Library and archival systems supplier

Lucidea logo

Lucidea Corporation (formerly SydneyPLUS International) is a Canadian software company based in Richmond, British Columbia. The company offers products and services for library automation and knowledge management to special libraries, particularly law firms.

==Description of company==
Lucidea serves organizations and businesses in finance, government, legal services, life sciences, media, and resources. Lucidea has offices in New York and Los Angeles in the United States, and Nottingham in the UK. A private company, its staff is organized into research and development, client services, and sales and marketing.

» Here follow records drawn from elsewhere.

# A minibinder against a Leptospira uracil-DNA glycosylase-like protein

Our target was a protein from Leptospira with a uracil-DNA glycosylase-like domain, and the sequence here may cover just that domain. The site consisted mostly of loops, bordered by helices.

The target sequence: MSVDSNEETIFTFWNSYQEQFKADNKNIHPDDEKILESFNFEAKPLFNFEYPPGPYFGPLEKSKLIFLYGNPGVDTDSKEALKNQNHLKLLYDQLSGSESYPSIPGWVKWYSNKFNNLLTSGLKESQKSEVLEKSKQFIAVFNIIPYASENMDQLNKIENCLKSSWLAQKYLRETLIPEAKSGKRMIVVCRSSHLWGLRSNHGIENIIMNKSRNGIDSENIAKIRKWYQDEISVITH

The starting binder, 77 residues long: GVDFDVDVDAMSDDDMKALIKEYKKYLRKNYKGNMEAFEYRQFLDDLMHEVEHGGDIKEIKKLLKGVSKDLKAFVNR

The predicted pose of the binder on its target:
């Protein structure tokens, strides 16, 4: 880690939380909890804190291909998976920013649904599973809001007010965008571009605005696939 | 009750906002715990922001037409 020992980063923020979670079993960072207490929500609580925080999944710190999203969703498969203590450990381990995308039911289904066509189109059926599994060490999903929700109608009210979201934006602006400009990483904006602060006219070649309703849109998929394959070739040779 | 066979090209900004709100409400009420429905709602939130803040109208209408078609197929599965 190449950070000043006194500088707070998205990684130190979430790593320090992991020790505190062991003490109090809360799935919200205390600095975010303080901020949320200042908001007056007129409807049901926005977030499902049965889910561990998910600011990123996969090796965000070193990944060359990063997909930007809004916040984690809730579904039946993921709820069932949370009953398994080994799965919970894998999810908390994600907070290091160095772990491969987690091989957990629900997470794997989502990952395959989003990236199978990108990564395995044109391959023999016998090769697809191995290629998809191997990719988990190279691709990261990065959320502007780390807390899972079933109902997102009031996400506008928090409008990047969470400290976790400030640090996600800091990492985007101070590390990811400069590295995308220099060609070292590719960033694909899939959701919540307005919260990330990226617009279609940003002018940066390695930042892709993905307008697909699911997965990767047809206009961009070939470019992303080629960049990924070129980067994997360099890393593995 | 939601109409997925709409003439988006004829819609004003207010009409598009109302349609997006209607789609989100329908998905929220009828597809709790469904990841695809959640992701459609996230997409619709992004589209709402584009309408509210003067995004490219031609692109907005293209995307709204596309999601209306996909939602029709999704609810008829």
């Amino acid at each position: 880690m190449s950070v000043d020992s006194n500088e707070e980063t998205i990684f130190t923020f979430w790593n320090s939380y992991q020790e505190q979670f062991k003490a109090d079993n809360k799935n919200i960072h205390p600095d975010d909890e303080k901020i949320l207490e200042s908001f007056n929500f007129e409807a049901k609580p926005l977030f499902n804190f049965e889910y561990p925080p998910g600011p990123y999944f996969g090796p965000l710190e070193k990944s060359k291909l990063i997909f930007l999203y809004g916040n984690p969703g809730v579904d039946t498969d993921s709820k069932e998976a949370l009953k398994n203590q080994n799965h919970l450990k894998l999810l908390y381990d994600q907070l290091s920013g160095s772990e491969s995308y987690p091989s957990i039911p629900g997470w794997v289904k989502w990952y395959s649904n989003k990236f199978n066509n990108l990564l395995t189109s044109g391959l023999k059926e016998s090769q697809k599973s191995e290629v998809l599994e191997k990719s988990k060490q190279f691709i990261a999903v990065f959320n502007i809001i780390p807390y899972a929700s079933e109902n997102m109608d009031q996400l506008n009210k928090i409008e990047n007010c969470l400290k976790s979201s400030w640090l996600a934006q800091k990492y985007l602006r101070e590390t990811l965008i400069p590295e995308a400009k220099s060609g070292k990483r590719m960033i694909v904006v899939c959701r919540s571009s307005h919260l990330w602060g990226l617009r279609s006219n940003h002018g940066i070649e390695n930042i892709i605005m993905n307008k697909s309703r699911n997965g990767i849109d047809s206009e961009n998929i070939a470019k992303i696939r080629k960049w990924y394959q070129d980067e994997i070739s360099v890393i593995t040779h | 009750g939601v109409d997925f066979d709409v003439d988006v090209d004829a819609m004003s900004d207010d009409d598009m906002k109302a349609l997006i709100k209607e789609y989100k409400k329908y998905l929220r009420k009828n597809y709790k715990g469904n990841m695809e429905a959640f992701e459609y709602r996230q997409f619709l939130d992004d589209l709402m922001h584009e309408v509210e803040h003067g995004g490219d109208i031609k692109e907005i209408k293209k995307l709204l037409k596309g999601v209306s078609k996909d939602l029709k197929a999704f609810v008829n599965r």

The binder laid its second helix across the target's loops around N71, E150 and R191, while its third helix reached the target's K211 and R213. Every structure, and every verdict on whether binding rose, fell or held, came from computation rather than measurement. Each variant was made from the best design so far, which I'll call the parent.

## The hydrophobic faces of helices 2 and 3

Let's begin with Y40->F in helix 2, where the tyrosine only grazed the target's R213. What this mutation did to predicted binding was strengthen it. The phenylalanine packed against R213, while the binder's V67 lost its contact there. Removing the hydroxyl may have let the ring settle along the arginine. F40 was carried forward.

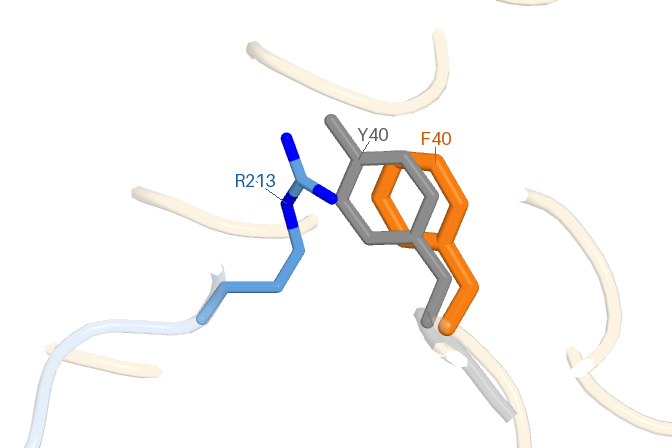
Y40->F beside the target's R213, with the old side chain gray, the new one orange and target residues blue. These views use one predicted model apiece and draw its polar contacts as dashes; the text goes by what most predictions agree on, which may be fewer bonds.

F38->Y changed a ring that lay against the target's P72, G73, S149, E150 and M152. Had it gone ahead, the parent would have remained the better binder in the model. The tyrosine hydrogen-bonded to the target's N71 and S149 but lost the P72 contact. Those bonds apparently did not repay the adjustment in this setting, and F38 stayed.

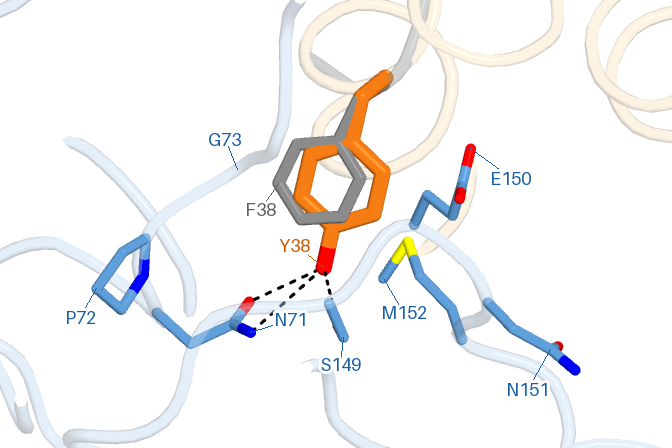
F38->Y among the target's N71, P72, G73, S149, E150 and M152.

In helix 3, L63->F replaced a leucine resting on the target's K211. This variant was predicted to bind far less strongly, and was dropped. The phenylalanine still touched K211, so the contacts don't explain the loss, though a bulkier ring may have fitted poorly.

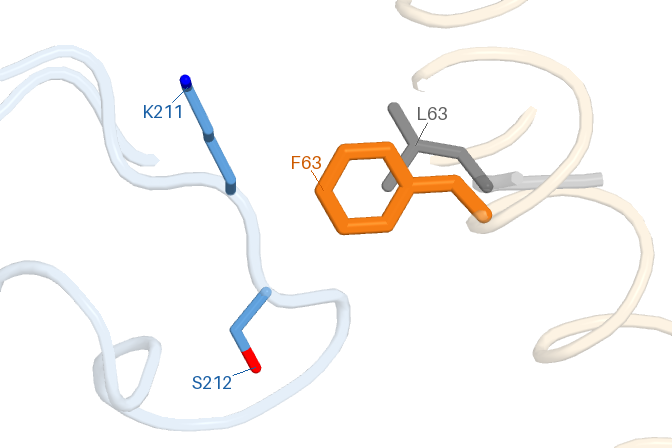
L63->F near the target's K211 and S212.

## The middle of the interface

Lucidea offers SQL and Oracle platforms for client/server installations and an ASP hosted solution. The system is a modular design that lets users add on the applications that they need for their operations. The President of Lucidea is Ron Aspe.

==History==
The company was founded as SydneyPLUS International in 1989, the result of a merger of International Library Systems Corporation and Sydney Development. A minicomputer version of SydneyPLUS operated in OpenVMS in the 1980s and Unix in 1993. In 1996, SydneyPLUS offered a client/server product for Windows NT or Unix servers.

SydneyPLUS acquired Cuadra Associates in 2008, developers of the Cuadra STAR family of products. It followed with the acquisition of Inmagic, Inc.'s special library business in 2011, including the DB/TextWorks Library Suite.

In June 2013, SydneyPLUS changed its name to Lucidea Corporation.